Fast Growth: Flutter is a relatively new framework and is just now starting to gain serious traction, having just moved out of Beta in 2019. That said, large organizations are using it, like Groupon, eBay, Alibaba, Google, and Square (some of which are also CrafterCMS users). It gained 55k stars on Github in its first month after production release, and LinkedIn Data says Flutter is the fastest growing skill among developers

Flutter-based To-do List App Example


Flutter Cons

Dart Language Shortcomings: There's features devs really would like to see in Dart, though many of them are planned for future releases like Swift and Javascript's destructuring assignment.

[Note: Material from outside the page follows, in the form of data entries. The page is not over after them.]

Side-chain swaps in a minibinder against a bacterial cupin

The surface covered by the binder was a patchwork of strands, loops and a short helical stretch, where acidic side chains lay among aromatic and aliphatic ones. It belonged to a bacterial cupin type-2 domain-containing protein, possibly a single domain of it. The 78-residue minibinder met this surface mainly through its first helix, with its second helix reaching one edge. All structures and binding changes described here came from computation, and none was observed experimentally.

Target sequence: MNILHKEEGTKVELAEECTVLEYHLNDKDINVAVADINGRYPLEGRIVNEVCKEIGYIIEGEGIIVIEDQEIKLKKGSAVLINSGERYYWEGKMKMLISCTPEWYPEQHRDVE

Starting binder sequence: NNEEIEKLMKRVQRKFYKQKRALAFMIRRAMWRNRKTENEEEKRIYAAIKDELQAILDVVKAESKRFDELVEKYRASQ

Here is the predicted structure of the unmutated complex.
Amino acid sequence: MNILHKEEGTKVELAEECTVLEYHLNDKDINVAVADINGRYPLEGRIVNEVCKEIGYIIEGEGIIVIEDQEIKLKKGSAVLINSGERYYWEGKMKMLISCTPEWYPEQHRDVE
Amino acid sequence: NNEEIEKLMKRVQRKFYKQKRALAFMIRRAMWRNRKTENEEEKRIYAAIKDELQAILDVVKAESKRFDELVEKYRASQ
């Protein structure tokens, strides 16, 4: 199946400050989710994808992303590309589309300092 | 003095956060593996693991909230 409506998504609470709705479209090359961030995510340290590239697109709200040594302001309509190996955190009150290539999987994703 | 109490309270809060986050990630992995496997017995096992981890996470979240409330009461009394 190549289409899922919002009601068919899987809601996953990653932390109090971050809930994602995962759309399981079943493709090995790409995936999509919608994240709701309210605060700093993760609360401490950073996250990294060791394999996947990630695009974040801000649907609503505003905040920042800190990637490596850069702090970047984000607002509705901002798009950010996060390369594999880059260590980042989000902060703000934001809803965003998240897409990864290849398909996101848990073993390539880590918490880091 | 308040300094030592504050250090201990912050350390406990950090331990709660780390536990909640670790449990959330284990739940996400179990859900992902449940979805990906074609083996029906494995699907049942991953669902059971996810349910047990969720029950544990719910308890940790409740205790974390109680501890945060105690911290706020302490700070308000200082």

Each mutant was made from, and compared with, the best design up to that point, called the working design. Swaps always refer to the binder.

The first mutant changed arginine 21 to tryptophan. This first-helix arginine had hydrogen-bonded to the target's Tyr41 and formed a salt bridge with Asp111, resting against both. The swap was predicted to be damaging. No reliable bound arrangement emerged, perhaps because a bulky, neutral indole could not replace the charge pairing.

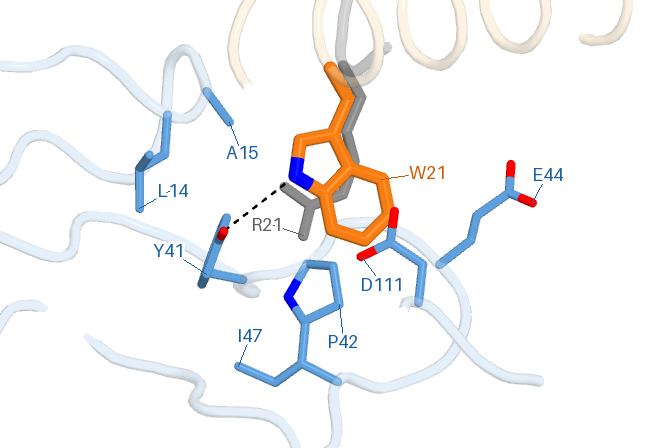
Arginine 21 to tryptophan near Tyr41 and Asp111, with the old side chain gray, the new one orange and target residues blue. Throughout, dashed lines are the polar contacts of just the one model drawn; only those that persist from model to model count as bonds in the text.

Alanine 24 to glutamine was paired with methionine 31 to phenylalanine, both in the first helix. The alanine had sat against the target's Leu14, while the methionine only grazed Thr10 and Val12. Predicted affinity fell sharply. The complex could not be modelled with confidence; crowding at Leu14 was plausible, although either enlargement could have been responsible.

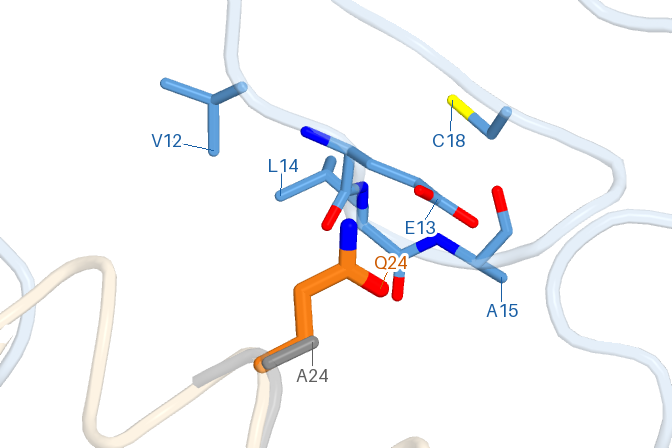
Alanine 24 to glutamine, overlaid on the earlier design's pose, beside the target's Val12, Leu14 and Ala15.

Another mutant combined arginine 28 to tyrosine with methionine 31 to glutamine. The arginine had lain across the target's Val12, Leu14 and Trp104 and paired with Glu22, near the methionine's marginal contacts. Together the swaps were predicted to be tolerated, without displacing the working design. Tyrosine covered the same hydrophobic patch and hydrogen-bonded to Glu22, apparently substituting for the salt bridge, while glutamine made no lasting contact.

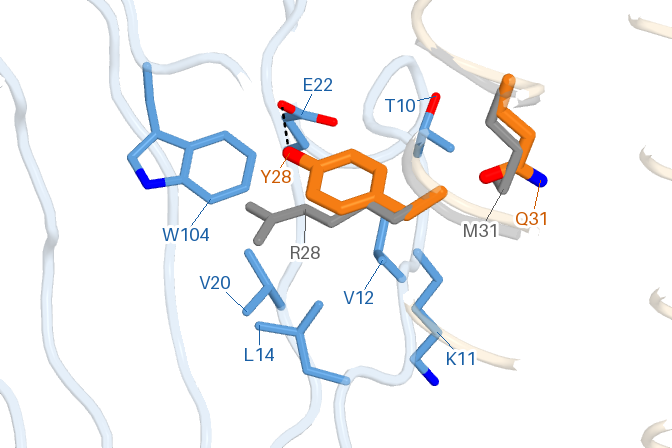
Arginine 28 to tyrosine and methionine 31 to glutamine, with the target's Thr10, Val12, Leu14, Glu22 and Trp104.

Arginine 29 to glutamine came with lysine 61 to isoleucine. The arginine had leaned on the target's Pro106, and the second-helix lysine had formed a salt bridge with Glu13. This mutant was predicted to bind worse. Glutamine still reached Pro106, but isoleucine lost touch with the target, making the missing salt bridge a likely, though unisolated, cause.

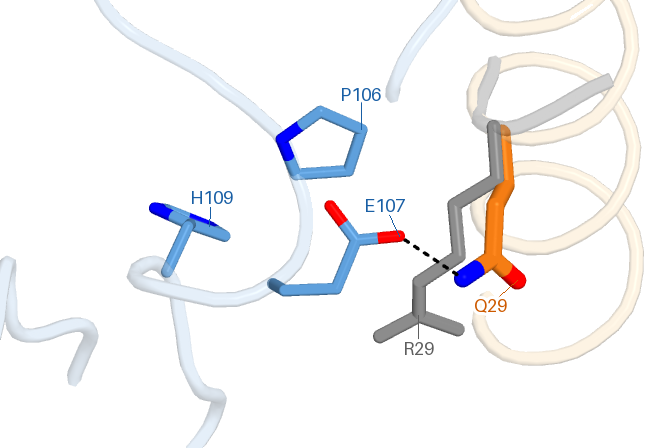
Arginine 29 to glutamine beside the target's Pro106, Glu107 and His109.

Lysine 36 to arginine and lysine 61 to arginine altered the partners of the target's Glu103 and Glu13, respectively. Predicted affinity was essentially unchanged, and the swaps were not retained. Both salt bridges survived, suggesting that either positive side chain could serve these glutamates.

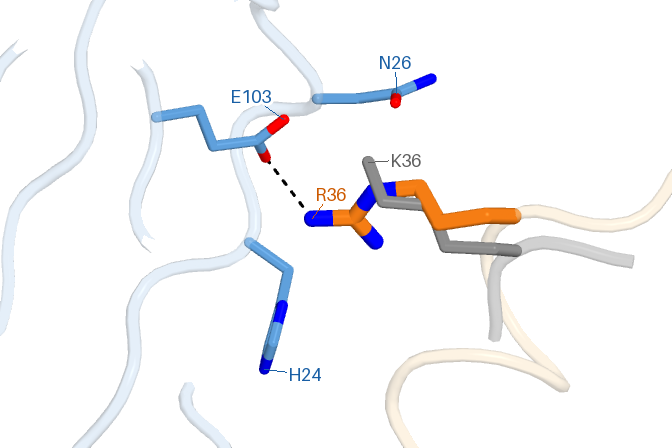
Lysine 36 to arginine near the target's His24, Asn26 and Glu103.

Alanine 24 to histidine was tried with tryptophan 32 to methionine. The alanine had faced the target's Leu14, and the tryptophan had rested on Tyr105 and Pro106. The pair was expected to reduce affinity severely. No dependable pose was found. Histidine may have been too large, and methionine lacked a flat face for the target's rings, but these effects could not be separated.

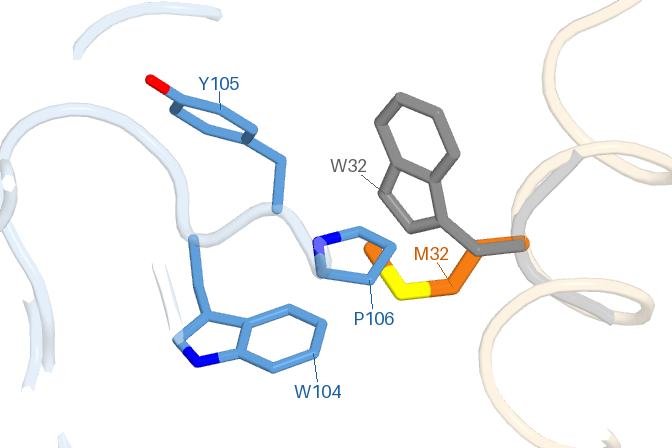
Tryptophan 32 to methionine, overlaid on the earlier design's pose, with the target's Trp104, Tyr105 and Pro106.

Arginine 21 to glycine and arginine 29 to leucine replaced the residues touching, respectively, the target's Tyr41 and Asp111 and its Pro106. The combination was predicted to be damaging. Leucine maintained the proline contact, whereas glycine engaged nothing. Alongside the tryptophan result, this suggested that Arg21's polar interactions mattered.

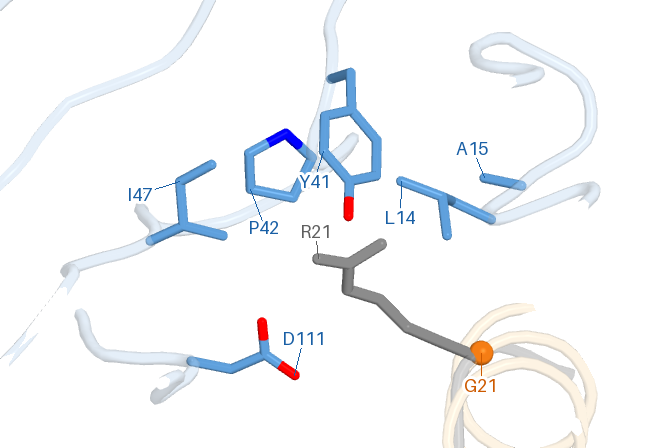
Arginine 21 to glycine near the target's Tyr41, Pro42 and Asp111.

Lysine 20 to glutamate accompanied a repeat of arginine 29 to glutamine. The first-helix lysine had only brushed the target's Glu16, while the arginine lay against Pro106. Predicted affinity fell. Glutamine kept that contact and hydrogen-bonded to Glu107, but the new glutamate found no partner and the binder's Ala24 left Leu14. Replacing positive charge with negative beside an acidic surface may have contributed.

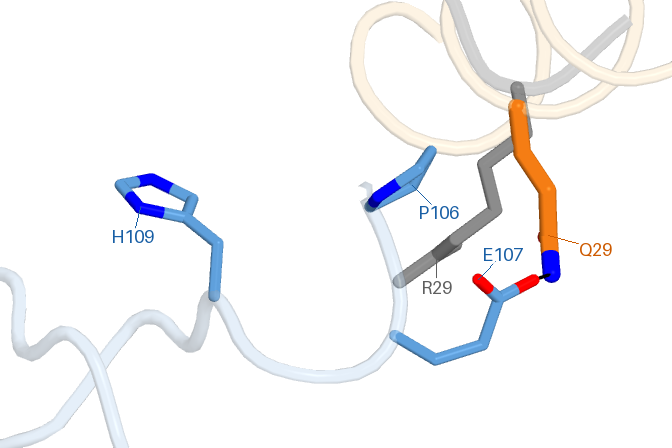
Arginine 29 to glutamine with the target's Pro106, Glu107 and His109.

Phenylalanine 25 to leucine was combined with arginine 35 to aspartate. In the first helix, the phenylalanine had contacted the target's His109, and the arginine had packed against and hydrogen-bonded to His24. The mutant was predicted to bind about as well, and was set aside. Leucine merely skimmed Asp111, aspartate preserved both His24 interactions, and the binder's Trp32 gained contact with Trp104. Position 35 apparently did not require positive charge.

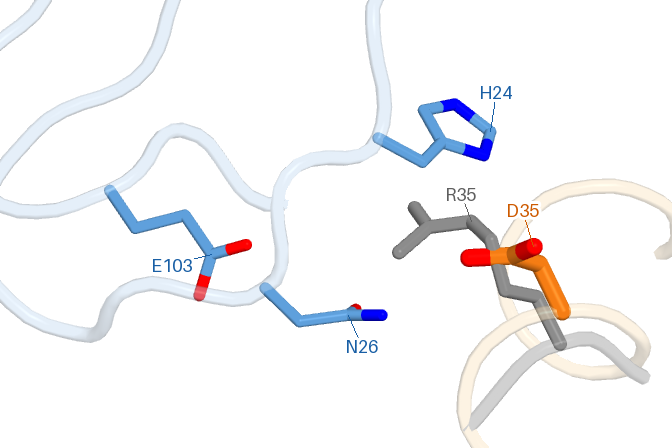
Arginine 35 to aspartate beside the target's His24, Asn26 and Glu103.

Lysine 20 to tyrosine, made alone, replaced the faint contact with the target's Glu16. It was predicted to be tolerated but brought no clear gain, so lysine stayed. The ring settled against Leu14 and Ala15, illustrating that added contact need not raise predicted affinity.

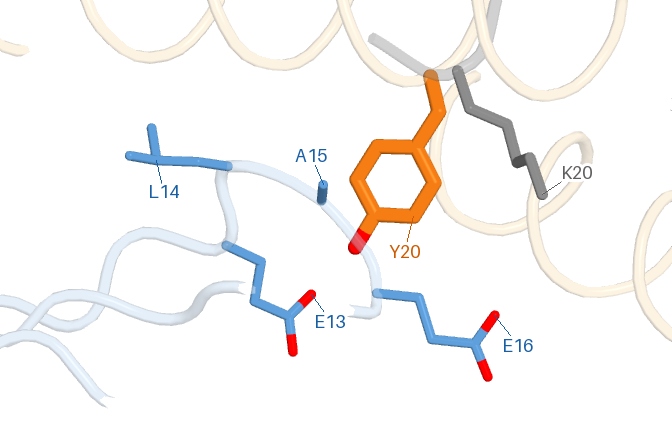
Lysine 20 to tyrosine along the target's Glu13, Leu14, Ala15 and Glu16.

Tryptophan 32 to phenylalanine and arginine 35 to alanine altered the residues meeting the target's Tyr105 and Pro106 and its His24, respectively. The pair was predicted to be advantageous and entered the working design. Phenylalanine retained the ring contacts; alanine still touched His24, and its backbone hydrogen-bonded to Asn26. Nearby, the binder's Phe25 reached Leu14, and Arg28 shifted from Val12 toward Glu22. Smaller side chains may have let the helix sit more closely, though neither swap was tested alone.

Flutter Web Isn't There Yet: flutter build web produces large bundle sizes, and has lackluster Google Lighthouse scores. These are likely growing pains and aren't inherent to the architecture of Flutter.


Backends for Flutter

Google publishes a Flutter SDK for their Firebase cloud database offering. Flutter is also a great choice to use with a headless CMS, like CrafterCMS. Dart-specific SDKs aren't necessary: the js library provides a simple annotation to use Javascript libraries, like CrafterCMS's JS SDK:



Combining CrafterCMS and Flutter

CrafterCMS is always on the lookout for the latest technologies to help our users innovate. That means offering as many points of integration and approaches as possible so that organizations can bring the best tools available into their tech stack. 

Flutter is an intriguing option for those organizations needing truly cross-platform UI development tools, and CrafterCMS is a great choice for providing a content repository, workflow tools, and an attractive administrative UI for authors and editors that want to work with Flutter.